Мы знаем, что слабоумие существует; подобный диагноз мы можем с полным основанием поставить всем индивидуумам, которые не могут приспособиться к своему окружению, соблюдать принятые в обществе условности и совершать разумные действия.
Единственное, чего я хочу, — чтобы это произошло в хорошо знакомой обстановке. В поезде при мысли о том, что мне предстоит, голова начинает слегка кружиться.
— Я знал, что поездка пойдет ей на пользу, — говорит Спенсер папе, который делит с нами отдельное купе.
Когда мы приезжаем домой, уже почти полночь. Ночные птицы встречают нас пением, бродячая кошка, сидящая на крыльце амбара, наблюдает своими желтыми глазами, как я выхожу из «паккарда». Спенсер открывает дверь дома, и мне кажется, я слышу звук срываемой печати.
— Руби, ты можешь разобрать вещи утром, — говорит Спенсер, когда мы поднимаемся на второй этаж. — Дорогая, ложись скорее, — обращается он ко мне.
— Мне надо принять ванну, — отвечаю я. — Несколько минут побыть в одиночестве и немного расслабиться.
Руби смотрит на меня, и в глазах у нее стоит вопрос, который я не позволяю ей задать вслух.
— Ты слышала, что сказал профессор? — бросаю я.
После нескольких недель доверительной дружбы эти сухие резкие слова — самое надежное средство избавиться от ее общества. Руби, понурив голову, бредет наверх, в комнату для прислуги. Бедняжка, ей никак не взять в толк, чем она вызвала мое недовольство.

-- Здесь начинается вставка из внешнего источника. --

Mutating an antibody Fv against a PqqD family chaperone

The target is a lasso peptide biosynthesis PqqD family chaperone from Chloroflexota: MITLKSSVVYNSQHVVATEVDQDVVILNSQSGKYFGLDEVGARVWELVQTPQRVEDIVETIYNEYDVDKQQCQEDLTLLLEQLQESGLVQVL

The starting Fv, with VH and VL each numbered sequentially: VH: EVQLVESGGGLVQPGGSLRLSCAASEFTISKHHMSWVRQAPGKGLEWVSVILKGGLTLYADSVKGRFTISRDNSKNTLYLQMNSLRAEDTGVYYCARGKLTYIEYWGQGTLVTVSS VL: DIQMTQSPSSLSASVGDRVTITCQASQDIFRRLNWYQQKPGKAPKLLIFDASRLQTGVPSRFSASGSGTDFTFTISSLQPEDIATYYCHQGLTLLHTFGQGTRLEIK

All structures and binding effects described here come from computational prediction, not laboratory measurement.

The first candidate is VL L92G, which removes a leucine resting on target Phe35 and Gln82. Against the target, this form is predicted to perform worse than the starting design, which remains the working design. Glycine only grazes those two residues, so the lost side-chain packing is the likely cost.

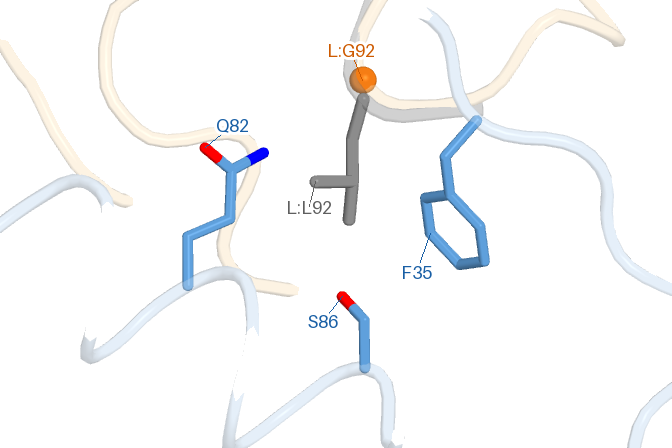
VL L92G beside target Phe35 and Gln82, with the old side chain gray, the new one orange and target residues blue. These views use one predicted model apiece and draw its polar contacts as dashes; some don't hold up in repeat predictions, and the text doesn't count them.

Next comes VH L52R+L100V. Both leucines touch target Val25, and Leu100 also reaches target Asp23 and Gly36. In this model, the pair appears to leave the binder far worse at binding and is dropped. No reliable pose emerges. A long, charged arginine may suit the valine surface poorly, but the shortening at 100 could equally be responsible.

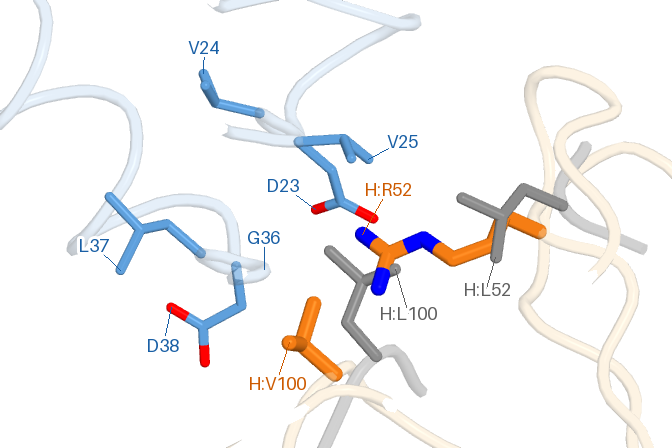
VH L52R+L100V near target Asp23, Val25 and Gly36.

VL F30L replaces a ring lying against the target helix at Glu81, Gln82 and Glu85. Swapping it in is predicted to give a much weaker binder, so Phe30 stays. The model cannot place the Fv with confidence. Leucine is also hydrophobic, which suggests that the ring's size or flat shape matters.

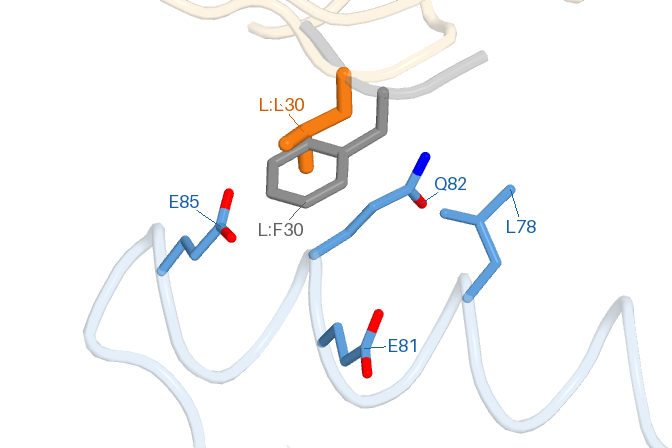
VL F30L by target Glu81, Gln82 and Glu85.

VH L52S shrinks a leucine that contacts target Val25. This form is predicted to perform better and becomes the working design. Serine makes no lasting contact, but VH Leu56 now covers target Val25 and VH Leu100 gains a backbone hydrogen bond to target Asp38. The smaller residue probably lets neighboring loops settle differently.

В спальне достаю из шкафа аккуратно сложенную ночную рубашку и халат. Жду, когда Спенсер выйдет из ванной комнаты.
— Я набрал ванну, — сообщает он и добавляет, с беспокойством глядя на мой живот: — Ты уверена, что сможешь выбраться самостоятельно?
Пытаюсь сохранить в памяти его улыбку, очертания его плеч. Моя любовь к Спенсеру внезапно превращается в ком, который стоит у меня в горле, не давая произнести ни слова.
— Не переживай обо мне, — наконец выдавливаю я. — Не переживай обо мне, что бы ни случилось, хочу я сказать.
Дом затихает медленно, словно толстяк, который долго ворочается в постели и никак не может уснуть. По стенам и половицам пробегает нервная судорога, потолок тихонько постанывает. Но вот дом в последний раз тяжко вздыхает — и наступает тишина. В ванной комнате стоят клубы пара. Раздеваюсь и ощущаю всей кожей прикосновение влажного горячего воздуха. Мое сердце бьется так сильно, что кажется, будто его трепетание видно сквозь кожу. Однако разглядеть что-нибудь в запотевшем зеркале невозможно. Вместо того чтобы протереть стекло, прижимаю к нему ладони, оставляя отпечатки. Пальцем пишу одно-единственное слово: «Помогите». Представляю, как меня обнаружат, неподвижную и бледную, будто мраморная статуя. Наверное, каждый, кто меня знал, постарается сказать обо мне что-нибудь хорошее; все будут смотреть на меня с жалостью и любовью.
К часу ночи вода остывает. Я по-прежнему лежу в ванне, живот поднимается из воды, как утес, руки упираются в поднятые колени. На полочке под зеркалом лежит бритва Спенсера.